Results of the present study must be interpreted with caution because of our small sample size. Clearly, further studies are needed that have adequate power to detect clinically significant differences. In designing our investigation, we estimated that patients treated by orlistat plus sibutramine would lose 3.0 ± 3.0 kg during the 16-week trial, whereas those who received sibutramine alone would have a mean weight change of 0.0 ± 3.0 kg. With a sample size of 34, the power to detect this difference was 0.81 (α = 0.05, two-tailed test). We thought that, even with this small sample, we would be able to detect at least a trend toward significant differences between the two conditions.
In addition to increasing the sample size (and including men), investigators may wish to use alternative study designs such as comparing sibutramine (plus placebo) to orlistat (plus placebo) to the two medications combined (i.e., sibutramine plus orlistat). There are also a variety of options for sequencing the medications that include prescribing both from the outset or introducing the second medication only after the patient has met a weight-related criterion such as a 5% loss, a 2-month weight loss plateau, or significant weight regain. In addition, longer trials (≥1 year) will be needed to determine whether combined therapy improves the maintenance of weight loss. The present study was limited to 16 weeks, because we were interested primarily in whether adding orlistat to sibutramine would induce further weight loss. Maximum weight loss with medication typically occurs in the first 16 to 26 weeks (8).
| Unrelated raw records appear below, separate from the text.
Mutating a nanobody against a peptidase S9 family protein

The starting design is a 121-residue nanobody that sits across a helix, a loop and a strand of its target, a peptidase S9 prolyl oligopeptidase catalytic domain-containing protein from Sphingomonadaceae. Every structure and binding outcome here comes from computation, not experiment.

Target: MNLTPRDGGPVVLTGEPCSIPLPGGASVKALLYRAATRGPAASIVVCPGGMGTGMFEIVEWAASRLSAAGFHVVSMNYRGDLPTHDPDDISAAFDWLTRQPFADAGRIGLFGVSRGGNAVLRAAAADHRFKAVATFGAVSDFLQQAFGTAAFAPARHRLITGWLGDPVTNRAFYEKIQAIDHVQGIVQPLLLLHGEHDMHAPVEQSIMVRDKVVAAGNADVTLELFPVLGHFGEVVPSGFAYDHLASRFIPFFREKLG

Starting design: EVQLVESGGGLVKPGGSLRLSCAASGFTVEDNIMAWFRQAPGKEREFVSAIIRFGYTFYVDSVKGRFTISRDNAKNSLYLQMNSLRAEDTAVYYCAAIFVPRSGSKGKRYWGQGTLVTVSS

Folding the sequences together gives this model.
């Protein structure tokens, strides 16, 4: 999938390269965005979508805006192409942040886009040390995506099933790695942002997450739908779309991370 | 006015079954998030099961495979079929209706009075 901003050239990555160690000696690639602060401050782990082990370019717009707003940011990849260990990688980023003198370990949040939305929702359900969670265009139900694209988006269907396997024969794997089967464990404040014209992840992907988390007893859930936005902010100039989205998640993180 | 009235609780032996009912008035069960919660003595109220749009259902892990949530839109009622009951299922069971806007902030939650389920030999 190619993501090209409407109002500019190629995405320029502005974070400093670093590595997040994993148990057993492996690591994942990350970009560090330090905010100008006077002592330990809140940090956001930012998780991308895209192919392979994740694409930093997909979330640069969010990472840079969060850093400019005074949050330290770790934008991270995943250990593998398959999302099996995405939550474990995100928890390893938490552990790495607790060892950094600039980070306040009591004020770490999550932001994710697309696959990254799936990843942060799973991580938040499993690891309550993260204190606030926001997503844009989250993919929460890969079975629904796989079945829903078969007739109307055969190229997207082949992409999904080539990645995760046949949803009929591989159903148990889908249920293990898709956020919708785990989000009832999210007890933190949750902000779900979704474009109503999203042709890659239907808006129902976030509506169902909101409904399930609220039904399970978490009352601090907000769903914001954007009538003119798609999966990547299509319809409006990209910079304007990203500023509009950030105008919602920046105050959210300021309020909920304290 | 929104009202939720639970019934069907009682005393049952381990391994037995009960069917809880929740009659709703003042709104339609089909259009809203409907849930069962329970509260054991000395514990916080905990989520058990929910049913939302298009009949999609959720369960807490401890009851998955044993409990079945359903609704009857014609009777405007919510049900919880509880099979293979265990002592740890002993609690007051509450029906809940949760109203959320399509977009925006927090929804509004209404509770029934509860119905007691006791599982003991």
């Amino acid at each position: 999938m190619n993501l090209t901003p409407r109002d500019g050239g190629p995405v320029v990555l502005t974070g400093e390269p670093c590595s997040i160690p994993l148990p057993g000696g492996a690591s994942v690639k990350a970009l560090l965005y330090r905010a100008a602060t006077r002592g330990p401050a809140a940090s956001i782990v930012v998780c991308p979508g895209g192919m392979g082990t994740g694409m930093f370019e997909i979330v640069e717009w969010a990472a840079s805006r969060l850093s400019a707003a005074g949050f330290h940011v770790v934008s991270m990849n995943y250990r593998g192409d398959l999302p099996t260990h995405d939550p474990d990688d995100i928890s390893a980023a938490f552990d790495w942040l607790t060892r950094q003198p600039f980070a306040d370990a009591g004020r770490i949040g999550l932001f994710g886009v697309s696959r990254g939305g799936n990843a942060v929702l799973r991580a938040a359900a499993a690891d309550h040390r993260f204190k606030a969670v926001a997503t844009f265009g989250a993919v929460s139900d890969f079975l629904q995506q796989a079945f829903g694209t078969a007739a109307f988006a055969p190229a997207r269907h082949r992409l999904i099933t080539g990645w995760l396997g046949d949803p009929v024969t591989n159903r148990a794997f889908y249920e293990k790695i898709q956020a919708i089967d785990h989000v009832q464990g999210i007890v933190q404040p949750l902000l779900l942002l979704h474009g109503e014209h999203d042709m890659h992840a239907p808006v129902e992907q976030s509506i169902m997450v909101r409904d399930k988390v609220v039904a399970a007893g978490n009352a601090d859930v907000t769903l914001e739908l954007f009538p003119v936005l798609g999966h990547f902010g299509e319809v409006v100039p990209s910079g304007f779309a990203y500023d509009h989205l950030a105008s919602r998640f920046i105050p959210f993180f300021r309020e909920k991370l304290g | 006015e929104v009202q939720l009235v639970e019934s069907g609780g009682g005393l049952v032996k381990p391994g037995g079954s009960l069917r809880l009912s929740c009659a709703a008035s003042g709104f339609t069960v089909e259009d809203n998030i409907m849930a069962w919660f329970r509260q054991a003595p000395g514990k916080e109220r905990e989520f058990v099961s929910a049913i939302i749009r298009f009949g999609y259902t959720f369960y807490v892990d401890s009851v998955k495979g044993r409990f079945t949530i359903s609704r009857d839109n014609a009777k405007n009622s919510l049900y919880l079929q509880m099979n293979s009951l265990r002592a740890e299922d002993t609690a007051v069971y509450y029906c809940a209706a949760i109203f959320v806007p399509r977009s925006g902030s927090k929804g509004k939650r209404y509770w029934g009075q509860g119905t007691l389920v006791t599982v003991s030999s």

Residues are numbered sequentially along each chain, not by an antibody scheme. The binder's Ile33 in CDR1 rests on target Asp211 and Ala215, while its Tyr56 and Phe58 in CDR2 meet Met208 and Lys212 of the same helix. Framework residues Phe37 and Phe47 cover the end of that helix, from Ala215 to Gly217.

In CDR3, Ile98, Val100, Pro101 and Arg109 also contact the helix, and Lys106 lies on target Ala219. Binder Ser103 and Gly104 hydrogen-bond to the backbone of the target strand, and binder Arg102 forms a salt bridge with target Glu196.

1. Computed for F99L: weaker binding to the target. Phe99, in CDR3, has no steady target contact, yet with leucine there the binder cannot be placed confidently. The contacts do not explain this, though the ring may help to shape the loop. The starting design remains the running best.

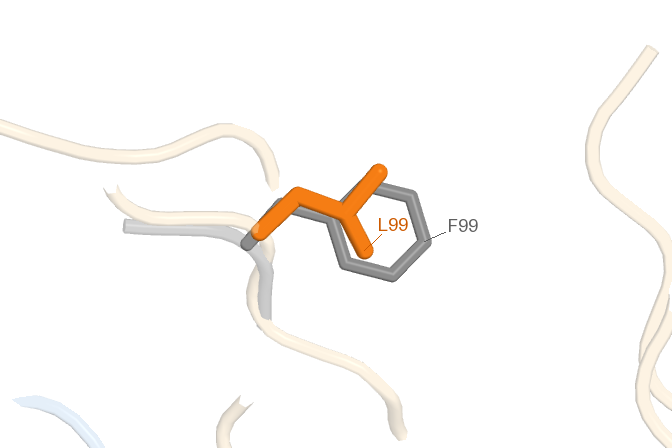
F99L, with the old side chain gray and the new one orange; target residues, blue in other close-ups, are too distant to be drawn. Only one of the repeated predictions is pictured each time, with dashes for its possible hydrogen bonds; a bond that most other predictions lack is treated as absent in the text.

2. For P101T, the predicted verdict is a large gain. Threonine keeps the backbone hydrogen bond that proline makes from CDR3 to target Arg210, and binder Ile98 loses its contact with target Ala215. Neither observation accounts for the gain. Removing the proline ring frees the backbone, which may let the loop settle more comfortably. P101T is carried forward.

We intentionally used a modest behavioral intervention in the continuation study to reveal most clearly the effects of the medications. Use of a more intensive lifestyle intervention may well have increased the size of the weight losses produced by combined therapy (as well as by sibutramine alone), as shown in a previous study (11).
The present findings raise questions about whether it is possible to conduct truly blinded evaluations of orlistat. At the end of the 16-week trial, all but 4 of 26 patients correctly identified their treatment condition. We suspect that the gastrointestinal side-effects associated with orlistat enabled patients to discern their treatment assignment. The problem, however, of patients becoming “unblinded” is not unique to orlistat. Nearly two decades ago Brownell and Stunkard(22) showed that 71% of patients correctly identified whether they had been assigned to fenfluramine or placebo.
In summary, results of this pilot study revealed little benefit of adding orlistat to sibutramine in patients who had previously lost 11.6% of initial weight on sibutramine. Additional studies, however, that include larger sample sizes, as well as different experimental designs, are needed to reach definitive conclusions about the possible benefits of combining these two medications.
The authors thank Dr. Richard Prus-Wisniewski for his contributions to this study, as well as Knoll Pharmaceutical Co. for providing the sibutramine used in the trial. Orlistat was purchased by the authors. This study was supported, in part, by a National Institute of Mental Health Research Scientist Development Award and by grants from Knoll Pharmaceutical Company and Novartis Nutrition Co. Drs. Berkowitz, Sarwer, and Wadden have all received speaking honoraria from Knoll Pharmaceutical Co. and Roche Laboratories, which manufacture sibutramine and orlistat, respectively. Drs. Berkowitz and Wadden also serve (or have served) as consultants to both companies.